O processo criativo é feito por mim, Moisés e Danillo. Sempre começamos com um riff. Se ele transmitir algum feeling ou atmosfera que nos agrade, damos continuidade à construção da música. Após isso vem a bateria, estudamos como encaixá-la e se necessário, modificamos a linha de guitarra pra isso. Em seguida construo também a linha do baixo. Quanto as letras, normalmente as escrevo após ouvir a música finalizada e perceber o que ela me passa. Mas já ocorreu o inverso, de criar os riffs inspirados após a leitura da letra.
09 – A banda está ativa desde 2013, com uma demo e um EP lançados. Poderia comentar sobre esses dois materiais? Eles ainda se encontram disponíveis?
Ambos os materiais foram gravados de forma independente e seu lançamento contou com o apoio do selo e grande parceiro Rising Records. Por questões de limitação técnica e financeira, algumas faixas ficaram de fora e nunca as lançamos. Tanto a Demo quanto o EP ainda se encontram disponíveis com a banda, pois fizemos uma outra tiragem. Mas também estão disponíveis no Bandcamp e Youtube.

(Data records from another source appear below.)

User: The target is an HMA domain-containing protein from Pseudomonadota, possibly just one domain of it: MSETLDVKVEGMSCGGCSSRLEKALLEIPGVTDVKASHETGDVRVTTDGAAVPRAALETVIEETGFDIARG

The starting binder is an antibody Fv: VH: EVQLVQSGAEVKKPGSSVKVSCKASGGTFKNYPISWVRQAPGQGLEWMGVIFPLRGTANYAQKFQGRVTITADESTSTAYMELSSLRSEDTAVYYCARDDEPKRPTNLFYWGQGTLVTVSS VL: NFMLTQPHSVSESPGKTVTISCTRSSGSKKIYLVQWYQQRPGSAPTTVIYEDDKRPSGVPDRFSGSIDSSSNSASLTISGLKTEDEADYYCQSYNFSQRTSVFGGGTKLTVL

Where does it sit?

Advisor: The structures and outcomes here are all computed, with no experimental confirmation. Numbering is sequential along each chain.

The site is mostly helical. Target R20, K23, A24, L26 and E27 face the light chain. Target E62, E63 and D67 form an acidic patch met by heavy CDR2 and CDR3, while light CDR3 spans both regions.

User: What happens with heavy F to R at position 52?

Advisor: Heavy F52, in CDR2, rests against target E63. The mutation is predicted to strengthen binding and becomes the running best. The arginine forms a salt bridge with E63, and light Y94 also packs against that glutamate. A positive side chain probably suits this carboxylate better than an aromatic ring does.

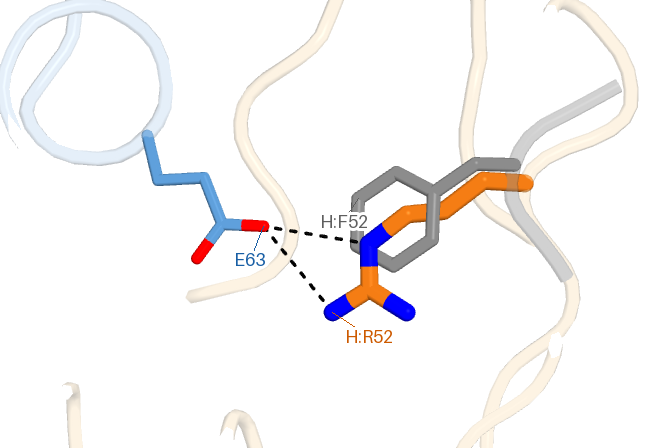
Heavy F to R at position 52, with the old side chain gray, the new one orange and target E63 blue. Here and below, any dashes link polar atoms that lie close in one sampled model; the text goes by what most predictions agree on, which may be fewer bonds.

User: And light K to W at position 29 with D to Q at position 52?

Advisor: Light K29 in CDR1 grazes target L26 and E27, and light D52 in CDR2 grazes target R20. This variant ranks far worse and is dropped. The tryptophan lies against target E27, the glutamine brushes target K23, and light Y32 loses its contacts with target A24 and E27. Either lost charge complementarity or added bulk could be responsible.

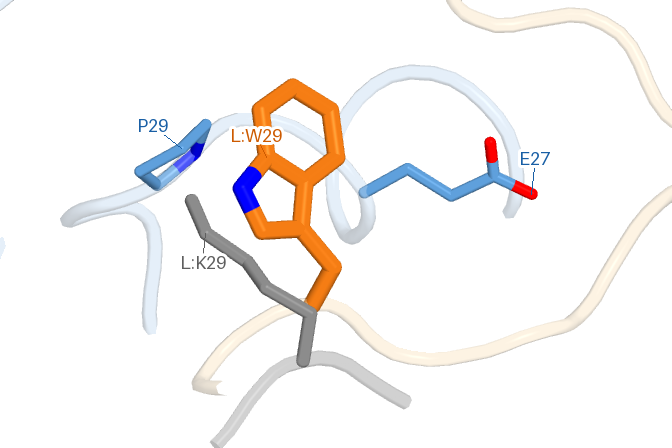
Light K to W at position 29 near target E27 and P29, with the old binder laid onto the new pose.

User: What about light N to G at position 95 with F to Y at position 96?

10 – Qual é o principal desafio para uma banda de Black Metal do Nordeste brasileiro ao buscar lançamentos de maior porte (full-lengths) e a inserção no mercado internacional?
Acredito que um fator que contribui para a pouca visibilidade, além do gênero, é a própria localização geográfica. Infelizmente até no próprio país há uma certa discriminação com a região nordestina. Já lancei materiais de outras bandas que faço parte fora do país, mas em prensagens ultra limitadas. Aqui no país o custo de um Full-lenght está bem elevado em comparação a 10 anos atrás. Isso mesmo com a popularização do streaming. O lance é correr atrás de selos para dividir os custos da produção e fazer a coisa acontecer.

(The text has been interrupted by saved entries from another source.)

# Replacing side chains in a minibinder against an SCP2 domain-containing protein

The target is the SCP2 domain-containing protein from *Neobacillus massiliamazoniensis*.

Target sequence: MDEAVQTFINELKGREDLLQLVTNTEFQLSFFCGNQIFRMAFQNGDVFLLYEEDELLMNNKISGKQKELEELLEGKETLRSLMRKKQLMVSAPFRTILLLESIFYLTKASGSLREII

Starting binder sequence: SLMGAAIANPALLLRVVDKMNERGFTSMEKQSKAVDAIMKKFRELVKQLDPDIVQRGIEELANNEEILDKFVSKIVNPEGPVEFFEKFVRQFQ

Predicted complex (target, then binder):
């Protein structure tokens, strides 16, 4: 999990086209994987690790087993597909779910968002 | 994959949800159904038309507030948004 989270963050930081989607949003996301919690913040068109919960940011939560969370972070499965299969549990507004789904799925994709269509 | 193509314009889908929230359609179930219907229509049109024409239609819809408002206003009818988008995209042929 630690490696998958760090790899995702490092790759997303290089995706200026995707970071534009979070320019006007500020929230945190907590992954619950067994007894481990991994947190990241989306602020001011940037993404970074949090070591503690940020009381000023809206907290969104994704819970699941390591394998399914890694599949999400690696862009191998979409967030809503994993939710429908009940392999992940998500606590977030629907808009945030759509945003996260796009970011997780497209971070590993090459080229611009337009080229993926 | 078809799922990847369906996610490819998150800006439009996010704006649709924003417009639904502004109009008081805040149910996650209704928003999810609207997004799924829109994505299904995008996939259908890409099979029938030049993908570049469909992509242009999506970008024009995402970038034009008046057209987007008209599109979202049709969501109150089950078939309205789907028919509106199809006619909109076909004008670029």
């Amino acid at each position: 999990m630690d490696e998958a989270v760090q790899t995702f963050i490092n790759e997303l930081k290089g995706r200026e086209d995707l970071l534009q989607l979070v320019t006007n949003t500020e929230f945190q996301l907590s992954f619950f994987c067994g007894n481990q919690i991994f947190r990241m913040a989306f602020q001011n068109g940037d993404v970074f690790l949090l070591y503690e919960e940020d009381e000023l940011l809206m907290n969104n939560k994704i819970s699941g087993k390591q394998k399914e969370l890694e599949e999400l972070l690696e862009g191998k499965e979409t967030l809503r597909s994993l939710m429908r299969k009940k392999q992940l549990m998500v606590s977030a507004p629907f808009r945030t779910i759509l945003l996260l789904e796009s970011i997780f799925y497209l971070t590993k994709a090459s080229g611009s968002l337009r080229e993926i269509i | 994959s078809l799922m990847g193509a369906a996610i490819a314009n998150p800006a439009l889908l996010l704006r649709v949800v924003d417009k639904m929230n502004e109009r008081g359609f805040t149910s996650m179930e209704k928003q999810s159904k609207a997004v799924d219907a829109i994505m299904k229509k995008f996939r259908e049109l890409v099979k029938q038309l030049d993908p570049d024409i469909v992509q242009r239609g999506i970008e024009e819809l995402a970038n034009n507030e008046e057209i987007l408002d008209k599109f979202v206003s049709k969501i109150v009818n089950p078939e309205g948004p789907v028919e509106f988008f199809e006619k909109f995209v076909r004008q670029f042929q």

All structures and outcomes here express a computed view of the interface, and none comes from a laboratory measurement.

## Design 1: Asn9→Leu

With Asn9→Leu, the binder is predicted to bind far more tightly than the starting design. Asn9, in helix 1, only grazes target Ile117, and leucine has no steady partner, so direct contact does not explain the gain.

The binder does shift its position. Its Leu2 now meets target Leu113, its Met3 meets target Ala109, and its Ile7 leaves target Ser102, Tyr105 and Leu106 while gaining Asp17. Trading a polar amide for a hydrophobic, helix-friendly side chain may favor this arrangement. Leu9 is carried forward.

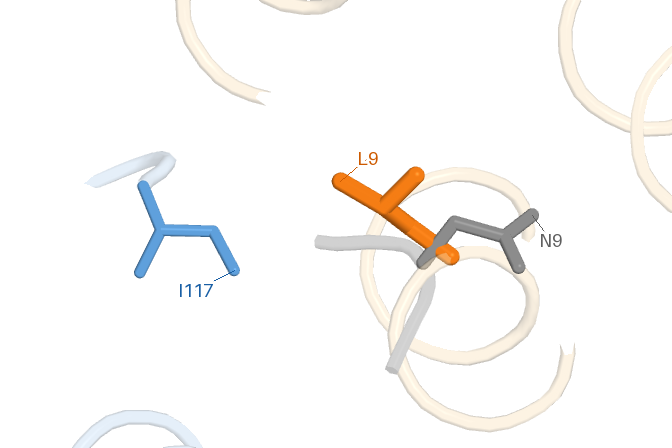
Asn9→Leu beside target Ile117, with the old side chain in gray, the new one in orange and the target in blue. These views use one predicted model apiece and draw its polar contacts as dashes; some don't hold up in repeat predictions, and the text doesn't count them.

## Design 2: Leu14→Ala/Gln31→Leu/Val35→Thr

11 – O Black Metal, em sua essência, muitas vezes se opõe ao mainstream. Qual é a visão da Odalheim sobre a “profissionalização” do underground? Vocês veem necessidade de um isolamento total ou acham importante o uso estratégico de plataformas digitais para difundir o som?
Se não fosse o meio digital, nunca teríamos construído as pontes com outras bandas, produtores e grandes amigos que conhecemos nesse meio tempo. Não acreditamos que o uso de plataformas digitais vá inferiorizar a essência do underground. Sempre priorizamos o formato físico, mas por questões de logística ou até mesmo de comodismo, o digital colabora de forma bastante positiva. Não temos aversão ao que a tecnologia e a globalização nos propõem para disseminarmos nosso som. Somos totalmente anti à movimentos separatistas, extremistas ou radicais.

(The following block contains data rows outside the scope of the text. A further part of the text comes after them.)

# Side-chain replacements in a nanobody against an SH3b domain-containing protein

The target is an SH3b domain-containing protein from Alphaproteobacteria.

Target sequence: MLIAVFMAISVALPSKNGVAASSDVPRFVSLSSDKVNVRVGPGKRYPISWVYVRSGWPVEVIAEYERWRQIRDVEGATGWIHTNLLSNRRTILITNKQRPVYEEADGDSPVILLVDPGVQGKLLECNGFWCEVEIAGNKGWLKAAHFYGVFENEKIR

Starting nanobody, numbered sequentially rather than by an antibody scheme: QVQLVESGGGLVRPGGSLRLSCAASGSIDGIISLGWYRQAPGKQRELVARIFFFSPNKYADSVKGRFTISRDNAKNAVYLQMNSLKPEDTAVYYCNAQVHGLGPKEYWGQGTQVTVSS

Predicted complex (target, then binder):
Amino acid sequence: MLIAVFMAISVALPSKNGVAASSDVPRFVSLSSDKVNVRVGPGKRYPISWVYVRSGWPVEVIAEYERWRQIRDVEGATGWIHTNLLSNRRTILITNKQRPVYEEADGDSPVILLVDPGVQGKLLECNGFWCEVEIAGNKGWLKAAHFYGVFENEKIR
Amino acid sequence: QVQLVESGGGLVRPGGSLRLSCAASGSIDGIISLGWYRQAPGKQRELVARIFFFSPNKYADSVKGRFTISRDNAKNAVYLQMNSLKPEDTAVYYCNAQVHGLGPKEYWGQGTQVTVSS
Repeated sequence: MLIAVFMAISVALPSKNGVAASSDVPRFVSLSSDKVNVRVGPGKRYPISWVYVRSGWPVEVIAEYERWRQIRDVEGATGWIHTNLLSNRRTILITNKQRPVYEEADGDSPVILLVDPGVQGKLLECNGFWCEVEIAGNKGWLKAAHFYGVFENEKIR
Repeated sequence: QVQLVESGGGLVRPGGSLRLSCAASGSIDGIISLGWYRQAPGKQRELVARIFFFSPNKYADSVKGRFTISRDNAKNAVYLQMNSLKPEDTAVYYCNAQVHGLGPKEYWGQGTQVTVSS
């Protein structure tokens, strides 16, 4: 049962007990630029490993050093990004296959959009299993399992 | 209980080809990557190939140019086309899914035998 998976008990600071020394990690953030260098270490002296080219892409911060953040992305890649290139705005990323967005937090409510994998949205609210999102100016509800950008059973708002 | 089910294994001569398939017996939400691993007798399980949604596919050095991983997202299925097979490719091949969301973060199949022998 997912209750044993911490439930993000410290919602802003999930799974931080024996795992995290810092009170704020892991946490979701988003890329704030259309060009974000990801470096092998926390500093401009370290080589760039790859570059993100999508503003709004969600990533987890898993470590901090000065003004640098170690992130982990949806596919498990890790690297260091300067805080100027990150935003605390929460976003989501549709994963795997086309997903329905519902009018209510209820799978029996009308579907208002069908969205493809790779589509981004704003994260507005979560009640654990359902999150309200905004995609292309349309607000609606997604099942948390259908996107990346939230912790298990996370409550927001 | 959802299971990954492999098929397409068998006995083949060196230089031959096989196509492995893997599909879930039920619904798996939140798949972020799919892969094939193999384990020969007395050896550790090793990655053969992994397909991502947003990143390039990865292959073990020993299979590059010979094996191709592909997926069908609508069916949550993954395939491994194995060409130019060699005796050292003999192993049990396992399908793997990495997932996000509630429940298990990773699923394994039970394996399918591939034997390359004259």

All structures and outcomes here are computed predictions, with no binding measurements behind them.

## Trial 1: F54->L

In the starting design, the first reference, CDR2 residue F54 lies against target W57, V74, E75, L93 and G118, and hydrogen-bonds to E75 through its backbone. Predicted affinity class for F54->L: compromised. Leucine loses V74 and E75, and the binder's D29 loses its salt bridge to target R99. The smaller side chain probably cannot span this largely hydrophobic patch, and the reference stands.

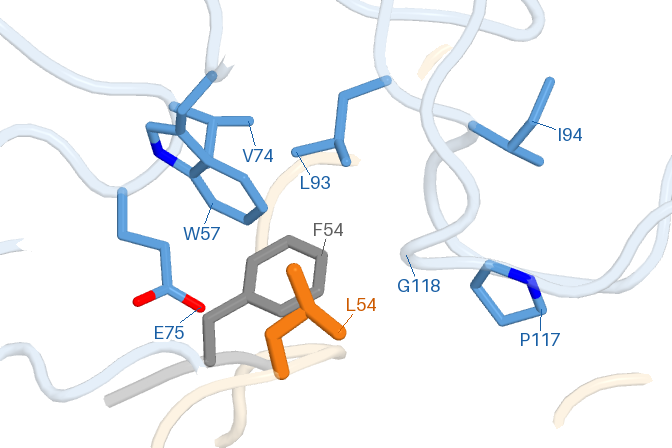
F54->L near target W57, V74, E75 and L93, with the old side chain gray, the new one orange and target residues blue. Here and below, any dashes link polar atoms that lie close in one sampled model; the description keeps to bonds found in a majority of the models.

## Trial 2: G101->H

12 – Para o leitor que nunca ouviu Odalheim, que tipo de experiência sonora e lírica vocês prometem? E qual é o “rito de passagem” — a faixa de estreia — que vocês recomendam?
A experiência é caótica e desoladora, nosso “caro chefe” tem sido há tempos a faixa “The Taste of Death is Blood” (presente no nosso EP), segundo o feedback de quem curte o nosso som e frequenta os eventos. Mas já tocamos algumas das músicas novas nos últimos shows e eu acho que esse rito de passagem vai mudar hahaha.
13 – Quais são os próximos passos da horda? Há novidades no horizonte?
Estamos finalizando as composições do nosso Full-lenght e logo mais entraremos em estúdio para gravá-lo e lançá-lo nos formatos físicos (CD, TAPE) e digitais.
14 – Odalheim, agradecemos pelo tempo e pela franqueza em compartilhar as chamas criativas do submundo de Assú. Que a escuridão continue a inspirar seus hinos.
Nós quem somos gratos pelo espaço cedido neste veículo de extrema importância no cenário underground! Sempre é uma satisfação contribuir de alguma forma nesse submundo, esperamos que nossos hinos profanos ecoem e despertem as sensações desejadas em quem os ouve. Non Serviam!